While the dearly departed Alfred Hitchcock didn’t perform one of his famous cameos in Shawn Levy’s Date Night, the master’s fingerprints were all over the Steve Carell-Tina Fey comedy.

Carell gets the call – just like Carey

In Hitchcock’s North By Northwest, Roger Thornhill (Cary Grant) hails the bellboy in the Plaza Hotel, just as the bellboy is calling for a Mr George Kaplan. The bad guys mistakenly assume this suave advertising executive is their target, George Kaplan, and the film has its call to action. Something very similar happens in Date Night.

The Fosters (Carell and Fey) have gone to one of NY’s hippest restaurants on one of their rare forays into Manhattan and wait in the bar with absolutely no chance of getting a table – until the table bitch’s calls for “The Tripplehorns” go unanswered. Carell sticks up his paw, the baddies think this homely Jersey couple are the extortionist Tripplehorns, and the Fosters’ night out goes south – by north-west.

The MacGuffin (flash) drives the plot

The other clear Hitchcockian influence is in Date Night’s MacGuffin.

Hitchcock might not have coined the term, “MacGuffin”, but he certainly popularised it. He explained this incredibly useful plot device this way in a lecture at Columbia University in 1939:

“(The MacGuffin) … is the mechanical element that usually crops up in any story. In crook stories it is almost always the necklace and in spy stories it is most always the papers”

In Hitchcock’s own Psycho, the MacGuffin was the stolen $40,000. In Curtiz’s Casablanca, it was the letters of transit. In Raiders, it is the Lost Ark of the Covenant. In The Hangover, it’s Doug, the missing groom. And in Date Night, it’s the flash drive – containing photos of the District Attorney flashing.

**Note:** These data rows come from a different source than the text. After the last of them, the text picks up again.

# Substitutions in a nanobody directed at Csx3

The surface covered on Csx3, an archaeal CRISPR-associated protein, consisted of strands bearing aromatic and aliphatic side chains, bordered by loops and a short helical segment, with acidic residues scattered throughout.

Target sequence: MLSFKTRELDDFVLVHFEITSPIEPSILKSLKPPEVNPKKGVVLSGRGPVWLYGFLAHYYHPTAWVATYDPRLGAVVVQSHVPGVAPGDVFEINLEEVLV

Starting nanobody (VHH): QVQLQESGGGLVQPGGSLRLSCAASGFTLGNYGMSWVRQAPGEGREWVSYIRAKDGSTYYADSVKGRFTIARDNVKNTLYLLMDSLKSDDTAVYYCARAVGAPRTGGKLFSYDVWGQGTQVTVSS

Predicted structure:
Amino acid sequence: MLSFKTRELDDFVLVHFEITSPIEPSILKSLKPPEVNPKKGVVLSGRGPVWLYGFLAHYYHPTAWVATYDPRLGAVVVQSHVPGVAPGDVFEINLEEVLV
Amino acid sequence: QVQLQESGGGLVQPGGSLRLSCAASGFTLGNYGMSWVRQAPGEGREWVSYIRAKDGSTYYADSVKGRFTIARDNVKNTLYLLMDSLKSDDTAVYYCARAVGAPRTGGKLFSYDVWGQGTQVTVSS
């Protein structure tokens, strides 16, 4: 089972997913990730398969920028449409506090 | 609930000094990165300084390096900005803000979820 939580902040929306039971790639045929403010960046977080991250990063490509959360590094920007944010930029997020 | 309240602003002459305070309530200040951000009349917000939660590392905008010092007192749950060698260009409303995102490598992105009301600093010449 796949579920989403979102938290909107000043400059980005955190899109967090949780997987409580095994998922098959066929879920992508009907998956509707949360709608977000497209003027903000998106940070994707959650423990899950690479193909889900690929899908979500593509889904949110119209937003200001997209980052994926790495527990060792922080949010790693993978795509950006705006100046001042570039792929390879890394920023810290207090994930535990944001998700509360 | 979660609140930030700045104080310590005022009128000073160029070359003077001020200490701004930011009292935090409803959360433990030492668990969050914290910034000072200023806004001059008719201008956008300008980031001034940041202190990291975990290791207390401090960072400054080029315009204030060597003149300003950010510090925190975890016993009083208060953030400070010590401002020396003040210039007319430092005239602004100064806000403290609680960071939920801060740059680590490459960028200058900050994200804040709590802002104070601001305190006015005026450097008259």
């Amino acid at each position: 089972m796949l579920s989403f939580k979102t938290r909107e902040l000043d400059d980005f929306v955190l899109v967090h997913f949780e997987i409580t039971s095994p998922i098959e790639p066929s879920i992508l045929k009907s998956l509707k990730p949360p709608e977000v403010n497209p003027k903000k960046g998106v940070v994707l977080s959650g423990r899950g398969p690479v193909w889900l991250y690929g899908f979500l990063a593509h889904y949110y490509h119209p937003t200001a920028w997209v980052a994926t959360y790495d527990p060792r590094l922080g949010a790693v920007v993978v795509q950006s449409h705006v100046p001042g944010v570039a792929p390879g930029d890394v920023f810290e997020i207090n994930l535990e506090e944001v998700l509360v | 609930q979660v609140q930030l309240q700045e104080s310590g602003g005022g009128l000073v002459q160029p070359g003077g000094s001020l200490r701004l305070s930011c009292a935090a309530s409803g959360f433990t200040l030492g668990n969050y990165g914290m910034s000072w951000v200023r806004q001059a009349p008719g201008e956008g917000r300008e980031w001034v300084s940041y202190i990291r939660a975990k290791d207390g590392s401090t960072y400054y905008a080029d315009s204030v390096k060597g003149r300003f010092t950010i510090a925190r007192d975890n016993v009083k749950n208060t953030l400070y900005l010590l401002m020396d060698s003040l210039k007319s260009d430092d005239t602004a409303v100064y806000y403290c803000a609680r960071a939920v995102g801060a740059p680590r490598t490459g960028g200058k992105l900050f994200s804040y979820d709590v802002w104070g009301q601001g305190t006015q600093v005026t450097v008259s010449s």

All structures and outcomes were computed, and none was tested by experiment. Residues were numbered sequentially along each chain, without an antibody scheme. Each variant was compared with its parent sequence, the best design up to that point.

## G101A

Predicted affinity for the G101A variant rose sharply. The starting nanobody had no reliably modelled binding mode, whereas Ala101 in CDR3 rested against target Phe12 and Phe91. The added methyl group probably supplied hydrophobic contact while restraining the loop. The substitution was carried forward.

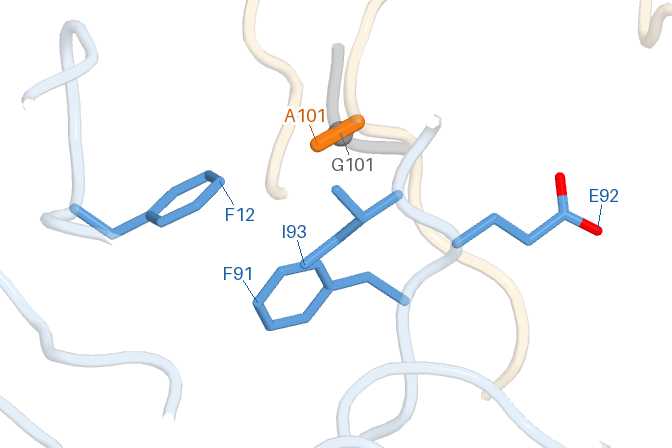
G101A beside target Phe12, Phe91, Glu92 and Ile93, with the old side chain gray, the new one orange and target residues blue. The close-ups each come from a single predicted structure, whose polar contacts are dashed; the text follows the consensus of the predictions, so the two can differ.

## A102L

A flash drive might not have the mystique of the Ark, the Fountain of Youth or the Holy Grail, but it serves the writer, Josh Klausner, and the audience perfectly well.

The Hitchcock influence peters out

Alas, from there, the story isn’t handled in a way that would have pleased Hitchcock.

Carell and Fey are great individually – particularly 30 Rock’s creator – but their characters aren’t sufficiently flawed and they get on far too well for the story to offer much of a journey for them as a couple.

How can Tina Fey improve the relationship? Trust Steve Carell to take more responsibility around the home? Firstly, we don’t see any evidence of Steve not making a contribution in what looks like a pretty peach home life and secondly, that just doesn’t represent character growth in any meaningful way – and by that I mean in a way that will deliver any emotional impact on the audience.

Another major story flaw is to have them rescued by a police helicopter at the film’s climax. Yeah, Steve Carell organised the rescue but it’s just too easy and it contravenes one of the most basic tenets of screenwriting – the heroes must be the agents of their own salvation in the final act.

I enjoyed the film and it made for a nice date night. But the absence of a genuine emotional spine means it’s not going to leave any lasting impression. Still, it was nice to be reminded, in those brief flashes, of one of the greatest cinematic storytellers of all time.